The analysis of finite element methods relies on the understanding of fundamental properties of the PDE in question. For this reason, knowledge of classical topics in numerical analysis (at the level of MATH 572) will be largely assumed, and the theory of partial differential equations will be recalled as needed.

Textbook:
Required:

• Theory and Practice of Finite Elements, A. Ern and J.-L. Guermond, Springer, 2004.

Supplementary:

• The Mathematical Theory of Finite Element Methods. S.C. Brenner and L.R. Scott, Springer, 2008.
• The Finite Element Method for Elliptic Problems. P.G. Ciarlet, SIAM, 2002.
• Galerkin Finite Element Method for Parabolic Problems. V. Thomeé, Springer, 2006.

Course Requirements, Assessment and Evaluations:

• There will be a short (10-15 minutes) quiz approximately every other week. They will generally cover the material of the previous lectures.

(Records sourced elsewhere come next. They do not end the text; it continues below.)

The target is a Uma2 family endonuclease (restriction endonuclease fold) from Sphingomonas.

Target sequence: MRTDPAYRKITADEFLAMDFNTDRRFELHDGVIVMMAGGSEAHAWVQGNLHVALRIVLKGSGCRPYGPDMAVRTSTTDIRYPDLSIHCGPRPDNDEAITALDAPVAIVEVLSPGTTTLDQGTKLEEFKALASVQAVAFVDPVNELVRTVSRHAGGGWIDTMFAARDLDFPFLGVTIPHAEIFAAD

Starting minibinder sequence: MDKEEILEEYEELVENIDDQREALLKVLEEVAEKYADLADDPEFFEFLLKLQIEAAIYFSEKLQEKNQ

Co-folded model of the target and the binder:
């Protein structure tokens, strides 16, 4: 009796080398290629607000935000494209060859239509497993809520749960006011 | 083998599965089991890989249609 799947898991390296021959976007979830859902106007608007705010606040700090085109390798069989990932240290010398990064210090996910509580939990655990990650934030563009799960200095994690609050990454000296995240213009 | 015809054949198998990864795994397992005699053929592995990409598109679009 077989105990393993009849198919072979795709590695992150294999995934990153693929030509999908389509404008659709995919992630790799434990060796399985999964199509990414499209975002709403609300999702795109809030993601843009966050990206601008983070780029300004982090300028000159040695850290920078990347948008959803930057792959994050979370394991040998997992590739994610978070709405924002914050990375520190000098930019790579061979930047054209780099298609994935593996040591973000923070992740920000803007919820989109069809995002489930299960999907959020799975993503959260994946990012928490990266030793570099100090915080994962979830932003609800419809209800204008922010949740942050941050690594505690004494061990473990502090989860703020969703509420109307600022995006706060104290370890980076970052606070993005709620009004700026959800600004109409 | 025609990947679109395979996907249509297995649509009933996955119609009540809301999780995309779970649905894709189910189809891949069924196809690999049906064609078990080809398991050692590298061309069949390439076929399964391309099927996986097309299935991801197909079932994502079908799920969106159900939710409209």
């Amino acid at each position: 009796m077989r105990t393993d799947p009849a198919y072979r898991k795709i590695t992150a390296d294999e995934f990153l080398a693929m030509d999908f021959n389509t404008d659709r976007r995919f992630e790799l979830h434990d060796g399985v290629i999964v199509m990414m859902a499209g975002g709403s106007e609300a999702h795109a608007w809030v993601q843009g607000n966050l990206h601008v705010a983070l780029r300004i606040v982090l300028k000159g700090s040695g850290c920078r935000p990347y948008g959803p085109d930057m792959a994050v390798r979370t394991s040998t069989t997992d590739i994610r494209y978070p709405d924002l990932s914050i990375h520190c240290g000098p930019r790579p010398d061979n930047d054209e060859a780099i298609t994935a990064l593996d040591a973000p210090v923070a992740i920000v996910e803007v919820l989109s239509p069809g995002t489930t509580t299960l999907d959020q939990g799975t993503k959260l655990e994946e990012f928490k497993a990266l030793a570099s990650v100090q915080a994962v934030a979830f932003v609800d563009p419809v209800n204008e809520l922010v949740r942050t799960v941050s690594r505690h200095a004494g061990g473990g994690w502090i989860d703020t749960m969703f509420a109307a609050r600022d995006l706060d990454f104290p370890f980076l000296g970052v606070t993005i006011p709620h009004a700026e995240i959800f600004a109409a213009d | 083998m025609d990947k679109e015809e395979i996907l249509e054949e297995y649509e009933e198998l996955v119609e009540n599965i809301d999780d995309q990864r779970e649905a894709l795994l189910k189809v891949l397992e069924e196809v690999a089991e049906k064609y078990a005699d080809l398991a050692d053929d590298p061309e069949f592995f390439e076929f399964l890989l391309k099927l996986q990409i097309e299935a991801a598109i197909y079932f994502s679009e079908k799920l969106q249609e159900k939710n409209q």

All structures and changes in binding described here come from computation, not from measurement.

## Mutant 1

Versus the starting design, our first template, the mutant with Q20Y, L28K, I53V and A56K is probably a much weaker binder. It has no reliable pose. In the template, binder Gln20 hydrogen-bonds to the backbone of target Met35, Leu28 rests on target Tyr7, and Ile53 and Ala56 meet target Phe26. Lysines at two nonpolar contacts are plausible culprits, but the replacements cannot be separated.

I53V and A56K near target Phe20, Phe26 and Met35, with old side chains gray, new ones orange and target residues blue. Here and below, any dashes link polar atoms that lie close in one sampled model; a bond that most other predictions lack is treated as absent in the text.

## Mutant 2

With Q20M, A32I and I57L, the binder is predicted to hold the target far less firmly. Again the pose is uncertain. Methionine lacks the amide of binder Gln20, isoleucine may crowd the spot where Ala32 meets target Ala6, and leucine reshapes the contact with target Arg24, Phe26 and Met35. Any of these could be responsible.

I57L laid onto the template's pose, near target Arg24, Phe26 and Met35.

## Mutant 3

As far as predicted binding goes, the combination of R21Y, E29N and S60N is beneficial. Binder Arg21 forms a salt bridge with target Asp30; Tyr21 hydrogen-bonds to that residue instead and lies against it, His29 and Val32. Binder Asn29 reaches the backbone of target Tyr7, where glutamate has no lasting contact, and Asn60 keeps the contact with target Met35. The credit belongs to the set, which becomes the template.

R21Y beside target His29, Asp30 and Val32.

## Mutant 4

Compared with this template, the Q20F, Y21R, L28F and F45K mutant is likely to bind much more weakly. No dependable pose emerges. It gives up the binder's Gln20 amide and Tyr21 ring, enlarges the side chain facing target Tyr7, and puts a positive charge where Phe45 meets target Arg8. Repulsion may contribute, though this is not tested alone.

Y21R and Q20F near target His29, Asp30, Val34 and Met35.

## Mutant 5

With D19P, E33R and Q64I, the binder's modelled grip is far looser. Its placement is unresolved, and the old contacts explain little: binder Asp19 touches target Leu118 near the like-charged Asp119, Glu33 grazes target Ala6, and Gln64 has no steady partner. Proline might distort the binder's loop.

• There will be one midterm and a comprehensive final exam. A tentative date for the midterm is October 19. The official date will be announced at least two weeks in advance. The University Calendar sets the final examination date to be Tuesday, December 12 8:00am--10:00am.

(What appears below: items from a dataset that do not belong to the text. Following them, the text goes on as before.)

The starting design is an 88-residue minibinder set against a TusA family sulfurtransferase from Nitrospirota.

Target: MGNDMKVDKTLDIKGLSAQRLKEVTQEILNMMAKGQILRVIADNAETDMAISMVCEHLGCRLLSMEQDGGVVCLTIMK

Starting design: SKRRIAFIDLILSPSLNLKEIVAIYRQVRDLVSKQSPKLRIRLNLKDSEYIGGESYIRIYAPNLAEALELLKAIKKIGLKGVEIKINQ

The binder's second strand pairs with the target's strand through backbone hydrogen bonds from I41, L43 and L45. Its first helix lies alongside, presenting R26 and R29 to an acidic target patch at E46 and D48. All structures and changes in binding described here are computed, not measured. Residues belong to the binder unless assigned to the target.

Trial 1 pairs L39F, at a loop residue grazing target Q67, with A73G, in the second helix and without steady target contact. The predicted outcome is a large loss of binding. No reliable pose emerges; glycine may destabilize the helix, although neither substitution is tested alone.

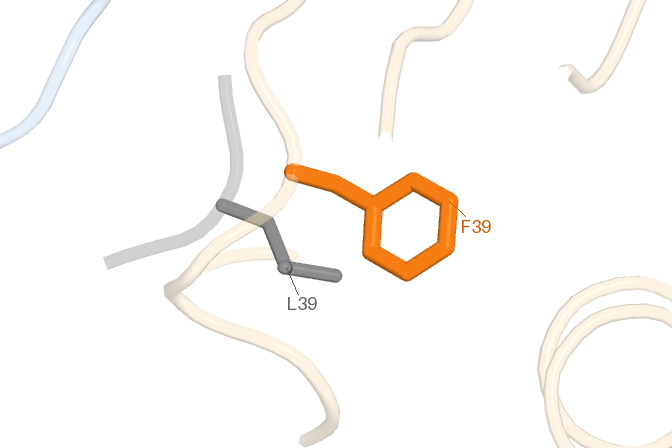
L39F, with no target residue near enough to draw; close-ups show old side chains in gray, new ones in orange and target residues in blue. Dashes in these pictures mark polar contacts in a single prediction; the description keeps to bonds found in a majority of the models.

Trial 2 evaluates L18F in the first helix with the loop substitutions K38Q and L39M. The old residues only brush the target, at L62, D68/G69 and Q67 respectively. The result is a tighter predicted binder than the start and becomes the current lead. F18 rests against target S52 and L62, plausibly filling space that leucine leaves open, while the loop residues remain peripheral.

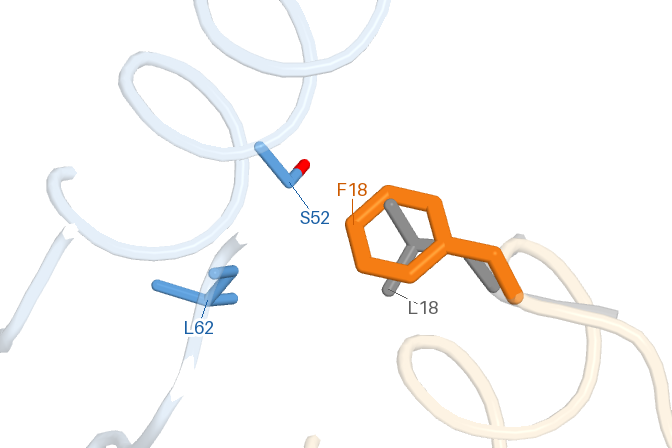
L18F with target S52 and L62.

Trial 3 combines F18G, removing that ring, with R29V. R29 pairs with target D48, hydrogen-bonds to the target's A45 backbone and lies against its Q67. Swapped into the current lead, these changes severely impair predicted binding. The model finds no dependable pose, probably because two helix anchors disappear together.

• The midterm is worth 35 points, the final is worth 35 points, quizzes are worth 30 points. The cutoffs will be approximately as follows: 90% or higher is an A, 80% - B, 70% - C and 60% - D.

Makeup Policy: Makeups for the quizzes, midterm and final will be given only if a student can present evidence that an absence was caused by serious illness, a death in the immediate family, religious observance, or participation in University activities at the request of University authorities. For an illness, you must present a signed statement from a doctor that your illness was sufficiently serious to make you miss class. A note saying only that you visited the doctor or the Health Center will not suffice.

Course Outline: This is a tentative list of topics to be covered in class.

1. Weak formulation of PDEs: well-posedness, the Banach-Necas-Babuška theorem.

2. Approximation in Banach spaces by Galerkin methods: discrete inf-sup conditions, Strang's lemmas.

3. Elliptic equations: polynomial interpolation in Sobolev spaces, construction of finite element spaces, nonconforming approximations.

4. Mixed problems: The Stokes and Darcy problems, compatibility conditions between discrete spaces, linear algebra issues.

5. First order problems: First order PDEs in $$L^2$$, Bubnov-Galerkin methods, discontinuous Galerkin methods.

6. Time dependent problems: Parabolic problems, the method of lines, backward Euler and BDF2 methods.

The last two topics are optional. Emphasis on either one of them will be placed based on the interests of the audience.

If the instructor finds it necessary to make informational changes (e.g.  office hours, schedule adjustments) due to students' needs or unforeseen circumstances, students will be notified in writing/email of any such changes.